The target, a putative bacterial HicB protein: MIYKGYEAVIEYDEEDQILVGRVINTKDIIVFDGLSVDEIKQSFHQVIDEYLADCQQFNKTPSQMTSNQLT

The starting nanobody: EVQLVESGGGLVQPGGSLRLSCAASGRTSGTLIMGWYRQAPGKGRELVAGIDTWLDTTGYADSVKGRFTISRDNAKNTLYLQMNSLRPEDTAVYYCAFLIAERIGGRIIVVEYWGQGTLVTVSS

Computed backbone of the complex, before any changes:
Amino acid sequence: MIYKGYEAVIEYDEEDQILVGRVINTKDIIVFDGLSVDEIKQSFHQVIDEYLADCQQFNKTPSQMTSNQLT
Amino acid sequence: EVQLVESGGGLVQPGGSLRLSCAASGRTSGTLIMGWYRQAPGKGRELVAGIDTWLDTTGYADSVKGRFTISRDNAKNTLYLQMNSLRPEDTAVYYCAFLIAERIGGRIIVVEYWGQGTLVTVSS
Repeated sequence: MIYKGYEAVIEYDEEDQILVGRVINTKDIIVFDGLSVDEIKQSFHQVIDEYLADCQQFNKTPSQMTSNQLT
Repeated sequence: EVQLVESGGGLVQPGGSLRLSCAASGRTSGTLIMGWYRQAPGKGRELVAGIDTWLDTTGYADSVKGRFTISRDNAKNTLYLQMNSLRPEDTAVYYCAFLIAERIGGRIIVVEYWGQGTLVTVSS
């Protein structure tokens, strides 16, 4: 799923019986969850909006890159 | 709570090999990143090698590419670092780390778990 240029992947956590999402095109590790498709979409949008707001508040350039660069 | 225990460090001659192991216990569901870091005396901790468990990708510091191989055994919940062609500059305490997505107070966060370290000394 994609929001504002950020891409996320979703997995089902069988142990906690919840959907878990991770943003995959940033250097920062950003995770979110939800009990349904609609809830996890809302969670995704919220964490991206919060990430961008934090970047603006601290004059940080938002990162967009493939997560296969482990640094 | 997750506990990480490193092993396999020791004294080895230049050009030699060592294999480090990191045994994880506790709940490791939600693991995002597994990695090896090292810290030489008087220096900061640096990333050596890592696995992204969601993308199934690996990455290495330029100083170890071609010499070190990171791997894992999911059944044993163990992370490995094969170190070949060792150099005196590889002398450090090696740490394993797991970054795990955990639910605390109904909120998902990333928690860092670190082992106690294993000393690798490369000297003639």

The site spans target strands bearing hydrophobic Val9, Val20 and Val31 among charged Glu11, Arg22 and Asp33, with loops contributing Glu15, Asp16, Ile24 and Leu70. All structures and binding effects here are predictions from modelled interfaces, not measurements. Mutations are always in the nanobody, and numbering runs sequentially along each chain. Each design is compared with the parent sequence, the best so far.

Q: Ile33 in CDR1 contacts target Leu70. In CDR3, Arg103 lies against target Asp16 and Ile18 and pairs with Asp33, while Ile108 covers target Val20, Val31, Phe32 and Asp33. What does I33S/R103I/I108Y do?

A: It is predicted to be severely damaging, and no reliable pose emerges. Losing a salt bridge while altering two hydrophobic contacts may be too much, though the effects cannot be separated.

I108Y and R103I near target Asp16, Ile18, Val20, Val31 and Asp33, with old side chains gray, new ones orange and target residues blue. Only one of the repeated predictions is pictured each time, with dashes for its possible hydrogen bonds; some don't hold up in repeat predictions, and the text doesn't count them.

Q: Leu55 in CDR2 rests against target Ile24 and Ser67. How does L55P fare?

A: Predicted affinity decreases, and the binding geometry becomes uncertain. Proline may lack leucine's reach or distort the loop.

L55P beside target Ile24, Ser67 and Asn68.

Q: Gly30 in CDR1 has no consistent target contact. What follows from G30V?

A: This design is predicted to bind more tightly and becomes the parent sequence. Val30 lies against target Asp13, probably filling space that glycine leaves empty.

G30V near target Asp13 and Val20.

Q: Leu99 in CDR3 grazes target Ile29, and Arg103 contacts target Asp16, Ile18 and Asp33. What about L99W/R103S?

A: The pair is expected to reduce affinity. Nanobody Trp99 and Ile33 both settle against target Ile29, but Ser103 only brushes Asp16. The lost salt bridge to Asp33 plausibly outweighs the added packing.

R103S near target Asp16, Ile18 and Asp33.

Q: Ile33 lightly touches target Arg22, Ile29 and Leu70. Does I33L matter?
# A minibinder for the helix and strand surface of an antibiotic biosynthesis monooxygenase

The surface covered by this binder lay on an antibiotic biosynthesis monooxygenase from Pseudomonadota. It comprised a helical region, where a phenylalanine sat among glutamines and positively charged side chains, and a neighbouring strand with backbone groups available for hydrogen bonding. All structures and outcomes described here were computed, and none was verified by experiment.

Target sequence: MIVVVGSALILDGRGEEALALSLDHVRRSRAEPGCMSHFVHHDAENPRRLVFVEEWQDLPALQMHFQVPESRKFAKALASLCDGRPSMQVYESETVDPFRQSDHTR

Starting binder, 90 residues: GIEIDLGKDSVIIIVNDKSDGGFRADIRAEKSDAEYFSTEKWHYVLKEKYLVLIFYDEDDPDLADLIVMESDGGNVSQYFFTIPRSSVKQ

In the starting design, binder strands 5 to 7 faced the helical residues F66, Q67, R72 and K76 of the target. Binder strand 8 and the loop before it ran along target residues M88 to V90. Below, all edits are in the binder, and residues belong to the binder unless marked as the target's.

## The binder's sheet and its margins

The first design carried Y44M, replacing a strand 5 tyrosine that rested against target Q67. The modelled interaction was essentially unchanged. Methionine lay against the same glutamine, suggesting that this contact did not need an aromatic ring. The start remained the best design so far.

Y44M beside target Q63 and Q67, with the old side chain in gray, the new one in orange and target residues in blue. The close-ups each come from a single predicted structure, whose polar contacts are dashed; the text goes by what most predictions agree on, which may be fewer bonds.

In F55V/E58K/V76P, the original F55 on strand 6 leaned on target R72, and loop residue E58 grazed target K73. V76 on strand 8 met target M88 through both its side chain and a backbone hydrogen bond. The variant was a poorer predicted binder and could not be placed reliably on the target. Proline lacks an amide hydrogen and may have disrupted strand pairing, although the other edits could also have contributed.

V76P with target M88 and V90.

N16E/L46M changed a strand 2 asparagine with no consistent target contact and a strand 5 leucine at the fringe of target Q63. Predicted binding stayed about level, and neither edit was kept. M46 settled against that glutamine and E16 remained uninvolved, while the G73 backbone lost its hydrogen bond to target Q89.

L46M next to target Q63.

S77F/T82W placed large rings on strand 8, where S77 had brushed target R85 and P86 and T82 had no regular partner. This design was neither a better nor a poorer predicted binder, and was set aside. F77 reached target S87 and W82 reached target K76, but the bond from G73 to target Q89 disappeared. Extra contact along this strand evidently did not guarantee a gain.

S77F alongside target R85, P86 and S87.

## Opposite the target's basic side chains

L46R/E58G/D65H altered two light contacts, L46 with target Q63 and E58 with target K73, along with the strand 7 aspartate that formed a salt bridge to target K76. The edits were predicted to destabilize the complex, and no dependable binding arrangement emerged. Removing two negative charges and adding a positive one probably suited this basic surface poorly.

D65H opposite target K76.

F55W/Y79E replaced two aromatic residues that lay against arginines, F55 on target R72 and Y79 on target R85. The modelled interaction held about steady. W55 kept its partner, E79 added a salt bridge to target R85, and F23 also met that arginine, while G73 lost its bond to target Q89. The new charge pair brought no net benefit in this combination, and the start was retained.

Exercise instructions: Your answer should consist solely of the lines above from the line with "Q: Ile33 lightly" to the line with "# A minibinder", both included, reproduced exactly.

Reply to the task:
Q: Ile33 lightly touches target Arg22, Ile29 and Leu70. Does I33L matter?
# A minibinder for the helix and strand surface of an antibiotic biosynthesis monooxygenase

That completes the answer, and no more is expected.